→ **Material shown**
************

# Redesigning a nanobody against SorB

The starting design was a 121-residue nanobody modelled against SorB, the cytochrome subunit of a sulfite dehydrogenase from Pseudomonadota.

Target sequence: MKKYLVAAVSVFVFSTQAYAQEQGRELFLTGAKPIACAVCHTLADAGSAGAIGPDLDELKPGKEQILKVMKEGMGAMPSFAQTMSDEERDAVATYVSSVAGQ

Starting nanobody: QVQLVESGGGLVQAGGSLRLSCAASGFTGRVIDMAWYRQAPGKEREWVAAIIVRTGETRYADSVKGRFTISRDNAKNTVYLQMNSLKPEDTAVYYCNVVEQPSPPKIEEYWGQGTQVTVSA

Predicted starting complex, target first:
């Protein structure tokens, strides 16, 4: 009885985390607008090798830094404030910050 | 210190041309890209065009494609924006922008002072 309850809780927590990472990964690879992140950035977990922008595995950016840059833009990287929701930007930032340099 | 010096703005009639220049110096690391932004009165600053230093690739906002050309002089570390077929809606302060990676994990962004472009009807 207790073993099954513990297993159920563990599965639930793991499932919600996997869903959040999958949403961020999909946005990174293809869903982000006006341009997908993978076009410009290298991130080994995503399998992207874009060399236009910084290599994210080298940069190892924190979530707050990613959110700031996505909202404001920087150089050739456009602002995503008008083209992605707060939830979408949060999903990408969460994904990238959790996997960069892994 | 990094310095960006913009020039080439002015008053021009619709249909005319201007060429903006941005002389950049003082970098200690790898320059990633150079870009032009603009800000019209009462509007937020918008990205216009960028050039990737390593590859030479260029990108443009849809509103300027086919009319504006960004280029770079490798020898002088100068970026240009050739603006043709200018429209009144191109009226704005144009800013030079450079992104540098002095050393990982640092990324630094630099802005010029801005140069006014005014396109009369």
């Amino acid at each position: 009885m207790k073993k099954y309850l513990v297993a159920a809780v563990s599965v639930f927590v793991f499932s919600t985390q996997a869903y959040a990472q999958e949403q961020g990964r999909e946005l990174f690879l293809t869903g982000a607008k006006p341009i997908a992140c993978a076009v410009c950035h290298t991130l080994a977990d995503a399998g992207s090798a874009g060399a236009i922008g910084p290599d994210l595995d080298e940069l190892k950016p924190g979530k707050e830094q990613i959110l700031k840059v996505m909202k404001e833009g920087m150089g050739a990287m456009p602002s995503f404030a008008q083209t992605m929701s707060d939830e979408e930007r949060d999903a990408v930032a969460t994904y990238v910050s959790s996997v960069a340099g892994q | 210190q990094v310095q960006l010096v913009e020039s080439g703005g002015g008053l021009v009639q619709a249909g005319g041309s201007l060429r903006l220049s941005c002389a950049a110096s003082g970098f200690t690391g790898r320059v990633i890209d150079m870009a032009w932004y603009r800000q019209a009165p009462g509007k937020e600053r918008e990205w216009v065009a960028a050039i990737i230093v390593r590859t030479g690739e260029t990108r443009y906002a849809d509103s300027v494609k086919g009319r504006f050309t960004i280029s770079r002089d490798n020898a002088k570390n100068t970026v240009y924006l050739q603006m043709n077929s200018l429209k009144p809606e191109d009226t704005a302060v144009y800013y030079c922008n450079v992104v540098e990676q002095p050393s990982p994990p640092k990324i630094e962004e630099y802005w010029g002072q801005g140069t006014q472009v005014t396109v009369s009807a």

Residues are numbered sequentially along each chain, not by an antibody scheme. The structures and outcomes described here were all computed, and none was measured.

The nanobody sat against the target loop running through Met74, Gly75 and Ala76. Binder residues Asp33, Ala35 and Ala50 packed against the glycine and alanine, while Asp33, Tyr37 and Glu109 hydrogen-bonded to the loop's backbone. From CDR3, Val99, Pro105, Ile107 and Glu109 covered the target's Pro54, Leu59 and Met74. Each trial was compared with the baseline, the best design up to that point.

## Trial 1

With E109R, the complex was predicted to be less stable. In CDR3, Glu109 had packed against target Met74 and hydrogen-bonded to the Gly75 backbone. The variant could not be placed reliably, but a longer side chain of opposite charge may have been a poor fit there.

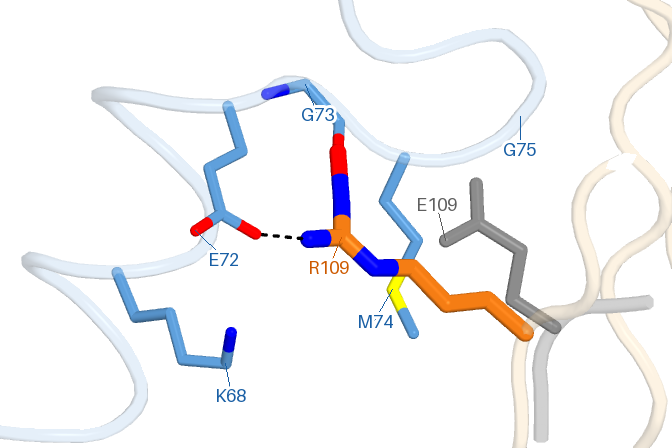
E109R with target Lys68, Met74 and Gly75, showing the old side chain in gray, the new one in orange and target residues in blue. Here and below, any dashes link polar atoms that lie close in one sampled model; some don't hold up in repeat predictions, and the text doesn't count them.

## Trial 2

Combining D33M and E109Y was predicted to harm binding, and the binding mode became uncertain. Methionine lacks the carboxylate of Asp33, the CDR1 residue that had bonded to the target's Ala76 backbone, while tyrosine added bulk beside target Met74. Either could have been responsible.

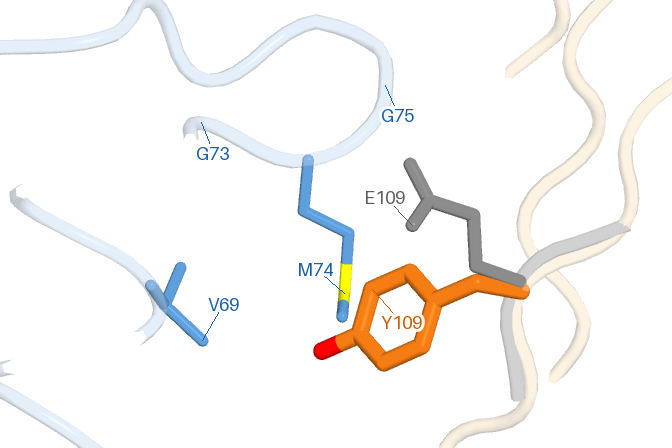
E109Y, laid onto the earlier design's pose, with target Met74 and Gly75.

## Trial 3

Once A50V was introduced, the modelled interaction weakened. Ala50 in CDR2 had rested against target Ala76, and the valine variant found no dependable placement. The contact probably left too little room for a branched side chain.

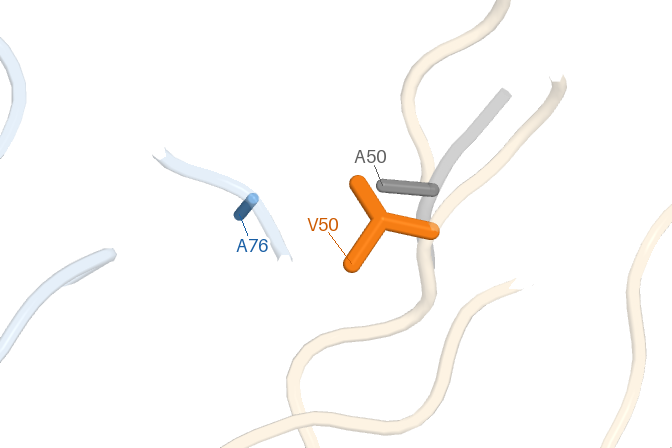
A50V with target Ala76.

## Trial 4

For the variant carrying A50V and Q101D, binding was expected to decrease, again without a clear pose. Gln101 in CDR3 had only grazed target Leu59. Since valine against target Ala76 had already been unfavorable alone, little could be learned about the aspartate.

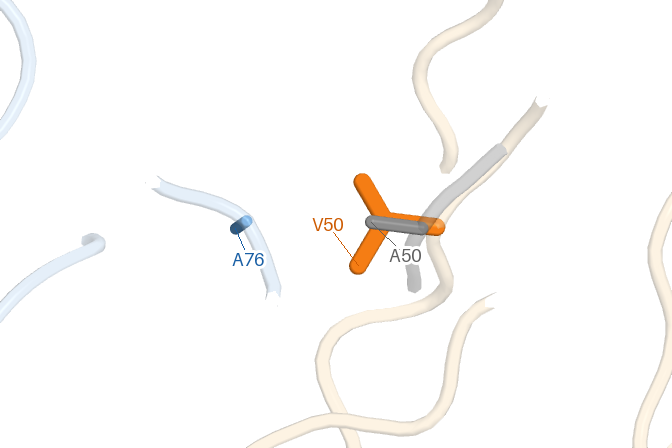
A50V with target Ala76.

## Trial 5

************

→ **What needs to be done**
Please write out all the data word for word, but keep every picture out.

→ **Solution below**
# Redesigning a nanobody against SorB

The starting design was a 121-residue nanobody modelled against SorB, the cytochrome subunit of a sulfite dehydrogenase from Pseudomonadota.

Target sequence: MKKYLVAAVSVFVFSTQAYAQEQGRELFLTGAKPIACAVCHTLADAGSAGAIGPDLDELKPGKEQILKVMKEGMGAMPSFAQTMSDEERDAVATYVSSVAGQ

Starting nanobody: QVQLVESGGGLVQAGGSLRLSCAASGFTGRVIDMAWYRQAPGKEREWVAAIIVRTGETRYADSVKGRFTISRDNAKNTVYLQMNSLKPEDTAVYYCNVVEQPSPPKIEEYWGQGTQVTVSA

Predicted starting complex, target first:
């Protein structure tokens, strides 16, 4: 009885985390607008090798830094404030910050 | 210190041309890209065009494609924006922008002072 309850809780927590990472990964690879992140950035977990922008595995950016840059833009990287929701930007930032340099 | 010096703005009639220049110096690391932004009165600053230093690739906002050309002089570390077929809606302060990676994990962004472009009807 207790073993099954513990297993159920563990599965639930793991499932919600996997869903959040999958949403961020999909946005990174293809869903982000006006341009997908993978076009410009290298991130080994995503399998992207874009060399236009910084290599994210080298940069190892924190979530707050990613959110700031996505909202404001920087150089050739456009602002995503008008083209992605707060939830979408949060999903990408969460994904990238959790996997960069892994 | 990094310095960006913009020039080439002015008053021009619709249909005319201007060429903006941005002389950049003082970098200690790898320059990633150079870009032009603009800000019209009462509007937020918008990205216009960028050039990737390593590859030479260029990108443009849809509103300027086919009319504006960004280029770079490798020898002088100068970026240009050739603006043709200018429209009144191109009226704005144009800013030079450079992104540098002095050393990982640092990324630094630099802005010029801005140069006014005014396109009369």
């Amino acid at each position: 009885m207790k073993k099954y309850l513990v297993a159920a809780v563990s599965v639930f927590v793991f499932s919600t985390q996997a869903y959040a990472q999958e949403q961020g990964r999909e946005l990174f690879l293809t869903g982000a607008k006006p341009i997908a992140c993978a076009v410009c950035h290298t991130l080994a977990d995503a399998g992207s090798a874009g060399a236009i922008g910084p290599d994210l595995d080298e940069l190892k950016p924190g979530k707050e830094q990613i959110l700031k840059v996505m909202k404001e833009g920087m150089g050739a990287m456009p602002s995503f404030a008008q083209t992605m929701s707060d939830e979408e930007r949060d999903a990408v930032a969460t994904y990238v910050s959790s996997v960069a340099g892994q | 210190q990094v310095q960006l010096v913009e020039s080439g703005g002015g008053l021009v009639q619709a249909g005319g041309s201007l060429r903006l220049s941005c002389a950049a110096s003082g970098f200690t690391g790898r320059v990633i890209d150079m870009a032009w932004y603009r800000q019209a009165p009462g509007k937020e600053r918008e990205w216009v065009a960028a050039i990737i230093v390593r590859t030479g690739e260029t990108r443009y906002a849809d509103s300027v494609k086919g009319r504006f050309t960004i280029s770079r002089d490798n020898a002088k570390n100068t970026v240009y924006l050739q603006m043709n077929s200018l429209k009144p809606e191109d009226t704005a302060v144009y800013y030079c922008n450079v992104v540098e990676q002095p050393s990982p994990p640092k990324i630094e962004e630099y802005w010029g002072q801005g140069t006014q472009v005014t396109v009369s009807a």

Residues are numbered sequentially along each chain, not by an antibody scheme. The structures and outcomes described here were all computed, and none was measured.

The nanobody sat against the target loop running through Met74, Gly75 and Ala76. Binder residues Asp33, Ala35 and Ala50 packed against the glycine and alanine, while Asp33, Tyr37 and Glu109 hydrogen-bonded to the loop's backbone. From CDR3, Val99, Pro105, Ile107 and Glu109 covered the target's Pro54, Leu59 and Met74. Each trial was compared with the baseline, the best design up to that point.

## Trial 1

With E109R, the complex was predicted to be less stable. In CDR3, Glu109 had packed against target Met74 and hydrogen-bonded to the Gly75 backbone. The variant could not be placed reliably, but a longer side chain of opposite charge may have been a poor fit there.

E109R with target Lys68, Met74 and Gly75, showing the old side chain in gray, the new one in orange and target residues in blue. Here and below, any dashes link polar atoms that lie close in one sampled model; some don't hold up in repeat predictions, and the text doesn't count them.

## Trial 2

Combining D33M and E109Y was predicted to harm binding, and the binding mode became uncertain. Methionine lacks the carboxylate of Asp33, the CDR1 residue that had bonded to the target's Ala76 backbone, while tyrosine added bulk beside target Met74. Either could have been responsible.

E109Y, laid onto the earlier design's pose, with target Met74 and Gly75.

## Trial 3

Once A50V was introduced, the modelled interaction weakened. Ala50 in CDR2 had rested against target Ala76, and the valine variant found no dependable placement. The contact probably left too little room for a branched side chain.

A50V with target Ala76.

## Trial 4

For the variant carrying A50V and Q101D, binding was expected to decrease, again without a clear pose. Gln101 in CDR3 had only grazed target Leu59. Since valine against target Ala76 had already been unfavorable alone, little could be learned about the aspartate.

A50V with target Ala76.

## Trial 5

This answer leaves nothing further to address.